How to lose money. "My wife and I took the tour as we were looking to join a gym. We have a three-year-old, and the gym offered free childcare during our workout, which was the big selling point. Now, after nine months of free childcare, they want to charge an additional $10 per month for it. We signed a two-year contract thinking that it meant they had to stick to their end of the bargain. Not so. We complained and were told to call the corporate office. We called and had to leave a message. They returned the call after two weeks and stated that, in the contract, it says that they can change their policies. You don't have to look very long on the Internet to find a lot of complaints about ShockingGym. I plan on completing my end of the bargain, and then we're changing gyms, and sending a certified letter telling them so."
Hundreds of dollars has walked out of the door with this member in exchange for $10 per month in childcare revenue, and poor response to their concerns.

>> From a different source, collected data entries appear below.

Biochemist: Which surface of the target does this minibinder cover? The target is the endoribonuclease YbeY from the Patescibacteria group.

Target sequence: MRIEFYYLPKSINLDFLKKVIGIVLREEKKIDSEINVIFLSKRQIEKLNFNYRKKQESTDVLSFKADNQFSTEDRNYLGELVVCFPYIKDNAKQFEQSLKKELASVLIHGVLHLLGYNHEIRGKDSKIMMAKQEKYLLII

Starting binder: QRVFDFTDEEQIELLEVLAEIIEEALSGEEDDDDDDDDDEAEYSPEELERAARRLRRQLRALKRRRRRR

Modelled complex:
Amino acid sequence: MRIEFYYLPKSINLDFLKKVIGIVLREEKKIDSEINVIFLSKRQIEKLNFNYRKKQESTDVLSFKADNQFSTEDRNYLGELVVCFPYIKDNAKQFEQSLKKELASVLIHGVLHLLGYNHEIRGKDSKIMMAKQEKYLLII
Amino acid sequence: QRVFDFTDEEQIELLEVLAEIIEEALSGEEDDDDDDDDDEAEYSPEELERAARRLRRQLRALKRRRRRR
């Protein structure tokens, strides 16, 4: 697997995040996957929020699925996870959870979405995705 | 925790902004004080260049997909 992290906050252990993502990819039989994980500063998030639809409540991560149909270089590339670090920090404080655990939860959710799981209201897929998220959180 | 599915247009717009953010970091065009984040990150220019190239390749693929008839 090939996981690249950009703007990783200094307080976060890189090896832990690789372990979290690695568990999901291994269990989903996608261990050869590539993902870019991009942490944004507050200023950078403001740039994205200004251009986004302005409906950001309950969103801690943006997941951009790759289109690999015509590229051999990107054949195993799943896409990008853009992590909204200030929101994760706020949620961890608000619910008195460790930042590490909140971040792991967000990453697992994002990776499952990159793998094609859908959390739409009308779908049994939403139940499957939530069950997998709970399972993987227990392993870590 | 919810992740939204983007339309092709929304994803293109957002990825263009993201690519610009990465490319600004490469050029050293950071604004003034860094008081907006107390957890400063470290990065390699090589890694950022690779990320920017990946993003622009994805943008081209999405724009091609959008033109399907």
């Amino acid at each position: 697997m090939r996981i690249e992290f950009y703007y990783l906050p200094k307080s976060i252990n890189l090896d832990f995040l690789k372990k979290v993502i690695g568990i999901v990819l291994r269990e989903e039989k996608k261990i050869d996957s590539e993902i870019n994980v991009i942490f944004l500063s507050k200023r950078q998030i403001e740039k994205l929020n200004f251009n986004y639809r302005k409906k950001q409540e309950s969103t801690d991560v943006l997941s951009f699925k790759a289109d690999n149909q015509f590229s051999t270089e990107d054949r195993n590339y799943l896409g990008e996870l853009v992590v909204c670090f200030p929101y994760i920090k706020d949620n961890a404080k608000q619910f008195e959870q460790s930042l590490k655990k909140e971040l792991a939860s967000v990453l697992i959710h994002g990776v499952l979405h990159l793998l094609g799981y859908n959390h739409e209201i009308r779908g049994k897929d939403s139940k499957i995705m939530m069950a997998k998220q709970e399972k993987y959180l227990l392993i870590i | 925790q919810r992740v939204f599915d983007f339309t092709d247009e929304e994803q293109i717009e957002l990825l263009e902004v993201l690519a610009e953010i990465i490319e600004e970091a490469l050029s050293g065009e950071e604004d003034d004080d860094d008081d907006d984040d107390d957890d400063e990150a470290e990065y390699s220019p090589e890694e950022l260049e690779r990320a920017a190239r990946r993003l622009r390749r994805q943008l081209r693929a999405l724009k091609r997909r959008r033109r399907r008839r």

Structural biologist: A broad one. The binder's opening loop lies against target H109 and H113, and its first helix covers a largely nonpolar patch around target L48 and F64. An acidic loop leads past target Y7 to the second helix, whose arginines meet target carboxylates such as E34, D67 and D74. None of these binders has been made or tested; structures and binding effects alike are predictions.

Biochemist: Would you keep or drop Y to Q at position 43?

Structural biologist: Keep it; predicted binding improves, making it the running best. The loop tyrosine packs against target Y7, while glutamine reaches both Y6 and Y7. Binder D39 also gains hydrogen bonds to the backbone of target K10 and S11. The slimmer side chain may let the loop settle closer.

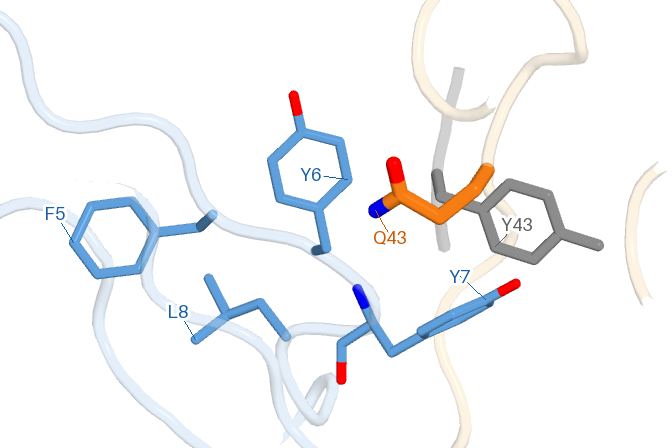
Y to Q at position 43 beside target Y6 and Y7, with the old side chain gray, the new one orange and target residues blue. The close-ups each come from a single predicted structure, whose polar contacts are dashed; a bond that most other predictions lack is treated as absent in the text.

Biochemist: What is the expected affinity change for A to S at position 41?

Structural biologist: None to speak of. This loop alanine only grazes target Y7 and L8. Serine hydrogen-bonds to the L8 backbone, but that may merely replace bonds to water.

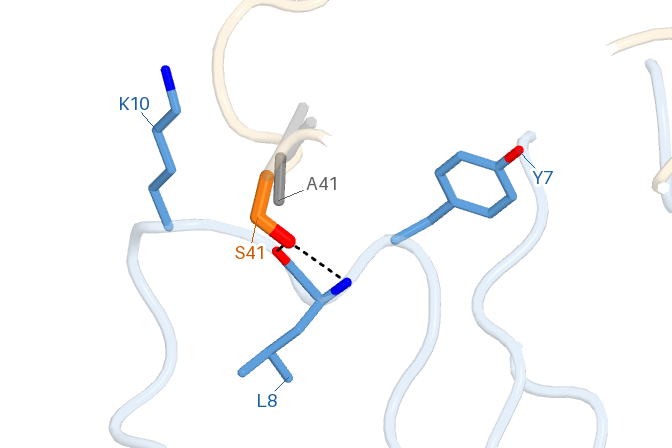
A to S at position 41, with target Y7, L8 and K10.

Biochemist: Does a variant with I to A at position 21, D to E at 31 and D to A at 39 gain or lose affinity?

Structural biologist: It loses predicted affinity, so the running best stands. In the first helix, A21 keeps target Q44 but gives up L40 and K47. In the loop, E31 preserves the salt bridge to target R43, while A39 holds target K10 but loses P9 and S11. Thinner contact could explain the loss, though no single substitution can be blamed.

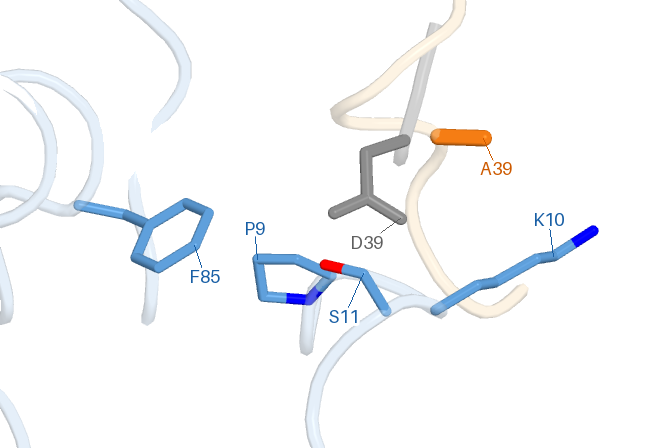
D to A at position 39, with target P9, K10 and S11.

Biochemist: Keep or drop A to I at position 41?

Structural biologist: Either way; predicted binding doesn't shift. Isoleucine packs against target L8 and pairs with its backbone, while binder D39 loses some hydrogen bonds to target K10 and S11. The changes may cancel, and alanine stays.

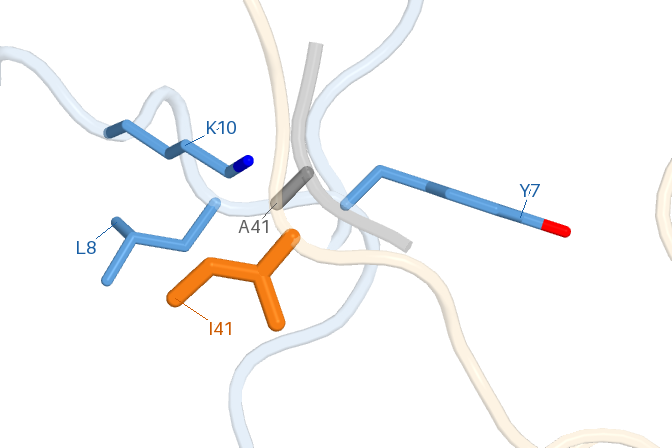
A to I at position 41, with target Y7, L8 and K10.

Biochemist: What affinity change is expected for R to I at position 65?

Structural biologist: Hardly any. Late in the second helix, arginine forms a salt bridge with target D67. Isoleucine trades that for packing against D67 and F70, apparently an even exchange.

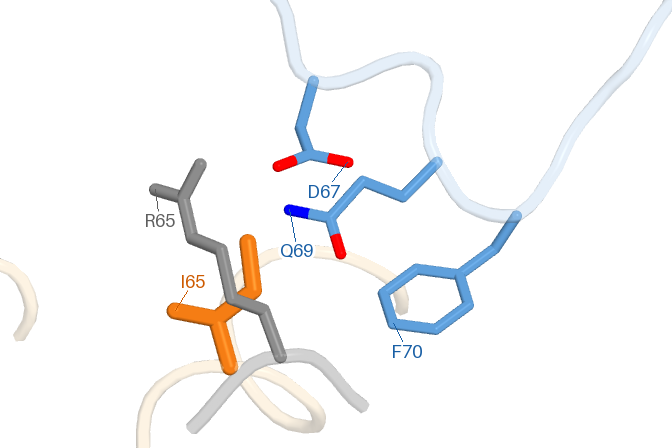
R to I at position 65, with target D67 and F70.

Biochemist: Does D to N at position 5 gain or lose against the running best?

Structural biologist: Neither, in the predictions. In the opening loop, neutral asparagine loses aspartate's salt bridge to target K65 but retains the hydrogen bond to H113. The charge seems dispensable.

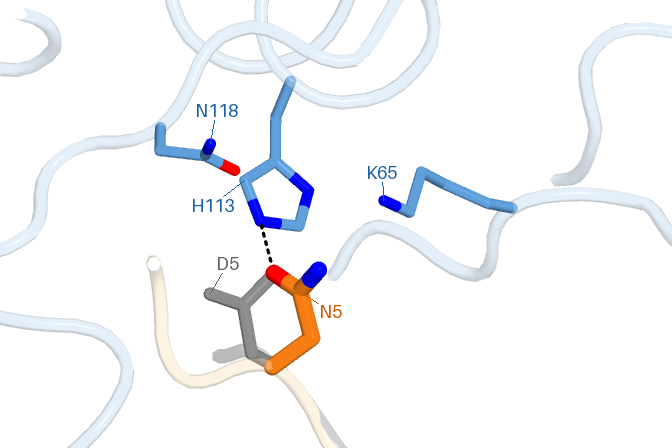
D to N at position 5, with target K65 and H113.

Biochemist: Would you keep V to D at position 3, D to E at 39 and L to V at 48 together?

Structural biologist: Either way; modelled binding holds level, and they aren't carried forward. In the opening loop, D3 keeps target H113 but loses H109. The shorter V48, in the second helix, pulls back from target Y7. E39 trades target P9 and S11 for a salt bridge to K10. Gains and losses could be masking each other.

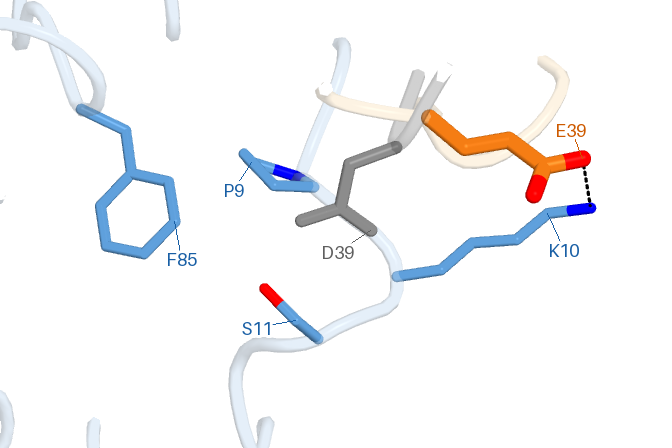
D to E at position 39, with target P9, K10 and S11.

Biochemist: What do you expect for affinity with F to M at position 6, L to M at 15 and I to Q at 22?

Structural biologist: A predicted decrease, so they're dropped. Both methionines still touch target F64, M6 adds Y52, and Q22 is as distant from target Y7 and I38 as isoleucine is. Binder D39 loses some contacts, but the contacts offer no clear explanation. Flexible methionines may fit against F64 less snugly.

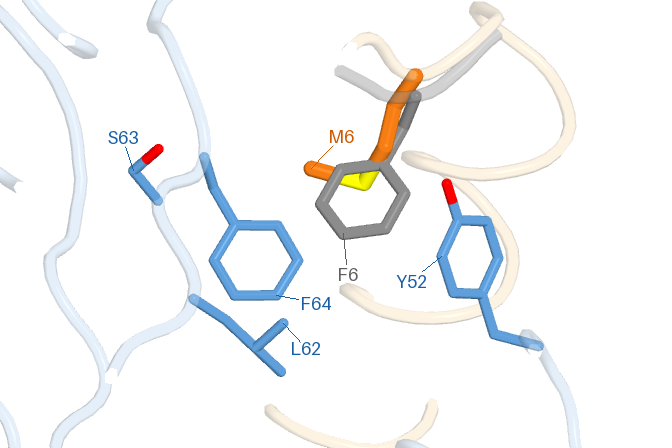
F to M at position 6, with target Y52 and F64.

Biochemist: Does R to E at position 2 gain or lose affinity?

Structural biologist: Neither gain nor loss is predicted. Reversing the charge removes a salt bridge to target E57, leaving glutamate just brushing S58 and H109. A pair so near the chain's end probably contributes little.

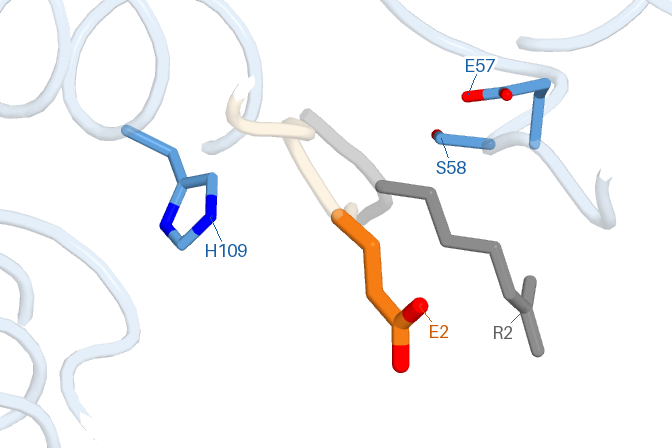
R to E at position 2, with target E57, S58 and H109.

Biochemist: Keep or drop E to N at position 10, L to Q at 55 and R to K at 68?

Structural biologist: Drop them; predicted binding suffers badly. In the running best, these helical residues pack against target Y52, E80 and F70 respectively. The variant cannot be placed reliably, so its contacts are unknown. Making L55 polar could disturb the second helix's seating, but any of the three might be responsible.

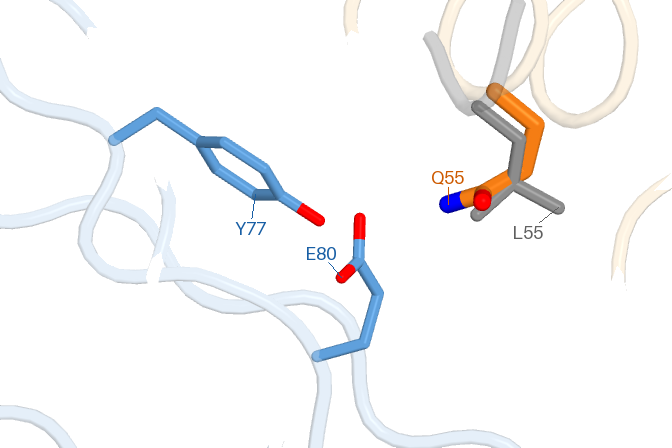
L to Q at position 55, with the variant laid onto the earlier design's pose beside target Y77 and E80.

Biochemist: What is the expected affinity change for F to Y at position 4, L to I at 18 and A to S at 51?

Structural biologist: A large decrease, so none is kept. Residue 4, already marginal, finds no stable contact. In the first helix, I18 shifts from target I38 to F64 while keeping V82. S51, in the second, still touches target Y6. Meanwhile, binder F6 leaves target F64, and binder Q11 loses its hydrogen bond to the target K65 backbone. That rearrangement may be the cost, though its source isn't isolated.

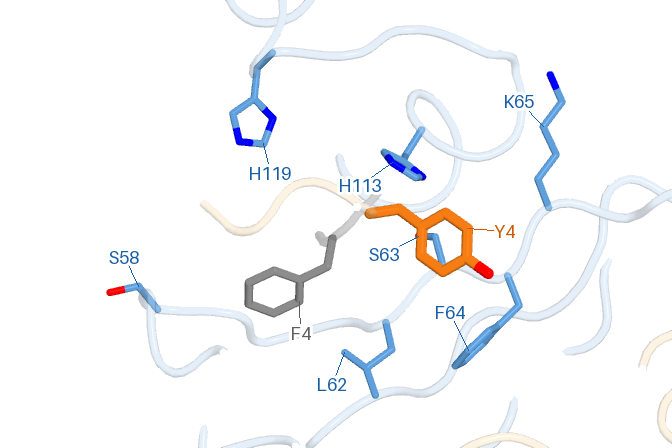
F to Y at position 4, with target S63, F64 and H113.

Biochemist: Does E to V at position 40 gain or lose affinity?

This complaint also highlights that people do research clubs on the Internet.
Poor service. "I had to sign a contract of obligation for 12 months. The parking was poor, the gym was overcrowded and you had to wait for machines. When I asked about how to use the machines, I was told to get a personal trainer. After six months, I gave up and quit going."
An overcrowded facility at least indicates it's popular, but a club needs to monitor this or it will soon reach a tipping point and droves of members will leave. The fitness center could offer incentives to encourage members to use the club during off-peak times. As for personal training, any facility should be willing to at least provide advice on the basics of using a piece of equipment.
Cleanliness and attitude. "I have been a member for three years, and was fairly satisfied until recently. Over the past month, I have seen the level of service and cleanliness at this facility drop at an astounding rate. Wanting to give the staff a chance to make things right, I called the club two days in a row, and each time was met with a negative attitude. I personally know of three members who have decided to register a complaint with our local health department, as well as to no longer come to this center. Aside from the negative attitude of the staff, the locker rooms are dirty and unsafe. I am afraid to go barefoot in this area for fear that I might catch a fungus. I will not even shower or dress in this area since that would mean having to touch the faucets and feel the slime on the floors. I spoke with the manager in charge, who said the facility would be cleaned and the problem resolved by the time I came in the next day. To my dismay, the place was filthier than the day before."
Aside from the seriousness of several people registering a complaint with the local health department, this complaint also points to how members can coalesce into complaint networks that can reinforce bolder action. This member noted a change in what was being delivered — an "astounding" drop in service and cleanliness. So, the facility had been doing okay until something in the operation changed. Cleanliness must be monitored by senior management. In this complaint, the manager apparently took ineffective action; but, if a manager or staff steps up to the plate and sorts a problem out effectively, he/she can regain the member's loyalty (and membership dues).
Get it right the first timeThese complaints tell stories about fitness centers that have failed at some level to meet customer expectations. With the eternal presence of content on the Internet, and little prospect of correcting these web entries, fitness facilities have even more incentive to make sure that they get service and product delivery right the first time. Excellent service recovery and multiple feedback channels for members to voice any grievances can further help to reinforce your good standing and to protect your future business.